抵抗ロープを使った背中のトレーニング方法。自宅で練習したい場合は、抵抗ロープを使って背中を鍛えることができます。抵抗ロープを低い位置に固定し、地面に平らに座り、体を少し前に傾け、胸を少し丸めます。両手でハンドルを持ち、腕を前に伸ばして息を吸います。息を吐きながら肩甲骨を収縮させます。両腕を同時に後ろに引き、両腕を体の両側に付け、胸を上げます。回復するには息を吸います。この動きは、肩を外側に伸ばすか、体の両側を締めるかの 2 つの方法で実行でき、どちらの方法でも背中の筋肉を鍛えることができます。抵抗ロープの位置は高く固定しすぎないようにしてください。地面に平らに座ったときに、抵抗ロープが足の裏と平行になる位置で固定できます。

バックグルーブを素早く形作る方法

片腕ダンベルローイング:背中のくびれをもっとはっきりさせたいなら、背骨の両側の背筋を強化する必要があります。片腕ダンベルローイングは、広背筋を鍛えるのに最適な方法です。この動きは難しくなく、必要なのは 2 つのステップだけです。1. まず、体を曲げて、ダンベルをまっすぐに握ります。もう一方の手でベンチの上で体を支えます。もう一方の膝を曲げて、ベンチの上で支えます。体は地面とほぼ平行になり、頭は上、胸は張ります。 2. ダンベルをできるだけ低く下ろし、手のひらを使って体に向かって引き上げます。体をできるだけ動かさず、腕ではなく背中を使ってダンベルを体の側面に引きます。ダンベルをゆっくりと下ろし、重量をコントロールします。片側を終えてから、もう片側を行ってください。トレーニング中に背中が十分にまっすぐになっていないと、脊椎を損傷します。フラットベンチに置いた腕は肘をわずかに曲げた状態に保ち、地面に置いた脚は膝をわずかに曲げた状態に保ちます。動きが速すぎるとトレーニング効果が減り、可動範囲が広すぎると体のねじれが大きくなり、怪我の可能性が高くなります。

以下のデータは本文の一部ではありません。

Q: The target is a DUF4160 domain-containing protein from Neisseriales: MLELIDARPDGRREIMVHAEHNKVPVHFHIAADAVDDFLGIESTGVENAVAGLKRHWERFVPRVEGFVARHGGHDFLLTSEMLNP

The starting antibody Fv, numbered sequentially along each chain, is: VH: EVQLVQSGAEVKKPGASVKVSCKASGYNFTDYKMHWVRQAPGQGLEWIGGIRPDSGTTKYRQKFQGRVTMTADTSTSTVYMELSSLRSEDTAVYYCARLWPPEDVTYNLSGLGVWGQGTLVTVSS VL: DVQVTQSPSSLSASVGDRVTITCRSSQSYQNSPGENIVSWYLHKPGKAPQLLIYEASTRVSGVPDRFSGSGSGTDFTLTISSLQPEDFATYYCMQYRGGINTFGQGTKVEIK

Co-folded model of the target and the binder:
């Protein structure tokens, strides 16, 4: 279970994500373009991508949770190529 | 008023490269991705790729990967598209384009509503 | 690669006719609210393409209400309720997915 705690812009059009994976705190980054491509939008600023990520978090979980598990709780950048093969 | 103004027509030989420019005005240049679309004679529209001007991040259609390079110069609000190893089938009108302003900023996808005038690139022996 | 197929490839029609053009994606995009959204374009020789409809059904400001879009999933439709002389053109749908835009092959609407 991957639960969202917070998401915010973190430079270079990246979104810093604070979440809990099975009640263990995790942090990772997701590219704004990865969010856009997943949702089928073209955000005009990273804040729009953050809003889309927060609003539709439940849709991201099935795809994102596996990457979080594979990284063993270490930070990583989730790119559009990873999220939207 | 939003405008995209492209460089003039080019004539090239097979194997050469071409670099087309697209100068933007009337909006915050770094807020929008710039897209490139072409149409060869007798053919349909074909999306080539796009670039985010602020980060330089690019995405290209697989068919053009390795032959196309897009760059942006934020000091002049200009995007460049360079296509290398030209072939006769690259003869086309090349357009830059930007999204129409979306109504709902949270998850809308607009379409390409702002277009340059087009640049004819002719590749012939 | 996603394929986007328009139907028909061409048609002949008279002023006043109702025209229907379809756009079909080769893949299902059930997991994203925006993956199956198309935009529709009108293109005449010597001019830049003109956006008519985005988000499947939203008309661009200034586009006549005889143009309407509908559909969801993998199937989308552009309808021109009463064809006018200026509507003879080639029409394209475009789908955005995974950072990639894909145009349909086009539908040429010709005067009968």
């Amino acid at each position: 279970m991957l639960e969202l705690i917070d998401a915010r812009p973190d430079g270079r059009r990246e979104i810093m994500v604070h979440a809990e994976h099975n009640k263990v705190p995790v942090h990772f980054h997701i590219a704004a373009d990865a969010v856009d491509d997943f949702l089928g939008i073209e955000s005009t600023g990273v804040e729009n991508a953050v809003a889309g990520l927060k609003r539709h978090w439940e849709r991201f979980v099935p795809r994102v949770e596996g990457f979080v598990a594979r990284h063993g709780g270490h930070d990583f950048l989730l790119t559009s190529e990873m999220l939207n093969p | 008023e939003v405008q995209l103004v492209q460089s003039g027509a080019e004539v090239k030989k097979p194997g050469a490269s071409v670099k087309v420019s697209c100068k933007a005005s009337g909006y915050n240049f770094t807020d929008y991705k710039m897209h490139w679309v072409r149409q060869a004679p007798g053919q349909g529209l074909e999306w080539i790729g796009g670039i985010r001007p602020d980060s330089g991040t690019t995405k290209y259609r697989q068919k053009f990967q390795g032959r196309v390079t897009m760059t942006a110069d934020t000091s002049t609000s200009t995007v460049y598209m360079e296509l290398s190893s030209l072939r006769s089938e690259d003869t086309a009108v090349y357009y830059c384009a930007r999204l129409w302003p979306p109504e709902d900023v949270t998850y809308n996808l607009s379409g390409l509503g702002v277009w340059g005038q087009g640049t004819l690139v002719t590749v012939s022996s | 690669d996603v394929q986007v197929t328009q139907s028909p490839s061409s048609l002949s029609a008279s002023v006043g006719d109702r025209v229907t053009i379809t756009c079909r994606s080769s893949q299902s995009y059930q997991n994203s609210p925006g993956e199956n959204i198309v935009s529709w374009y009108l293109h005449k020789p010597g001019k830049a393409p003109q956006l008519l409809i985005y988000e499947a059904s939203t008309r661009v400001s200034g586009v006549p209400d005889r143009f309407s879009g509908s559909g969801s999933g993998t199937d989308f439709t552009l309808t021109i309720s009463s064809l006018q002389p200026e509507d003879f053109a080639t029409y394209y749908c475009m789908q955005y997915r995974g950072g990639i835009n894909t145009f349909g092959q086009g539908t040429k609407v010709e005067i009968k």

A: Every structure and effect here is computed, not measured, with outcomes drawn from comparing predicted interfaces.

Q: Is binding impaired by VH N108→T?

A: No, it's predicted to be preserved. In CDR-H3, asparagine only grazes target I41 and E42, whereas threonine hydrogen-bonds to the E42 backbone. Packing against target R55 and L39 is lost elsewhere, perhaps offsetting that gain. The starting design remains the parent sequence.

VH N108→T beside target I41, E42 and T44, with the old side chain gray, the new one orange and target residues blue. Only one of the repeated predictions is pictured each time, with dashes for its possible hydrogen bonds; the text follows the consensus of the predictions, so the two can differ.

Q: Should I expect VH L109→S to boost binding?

背中の溝を作るのは難しくありません。一般的には2ヶ月で作ることができます。まず、体脂肪を低く保つ必要があります。体脂肪が高ければ、背中の溝は目立ちません。ジムでデッドリフトやプルダウンを行う場合、女性は器具を使ったトレーニングが難しいと感じるかもしれません。ゆっくりと段階的に進めていく必要があります。注意すべき点は、広い距離でプルダウンを行わないことです。そうしないと、背中がどんどん広くなってしまいます。自宅でヨガマットの上で腕立て伏せをすることもできます。これは背中の筋肉を鍛えるのにも非常に効果的です。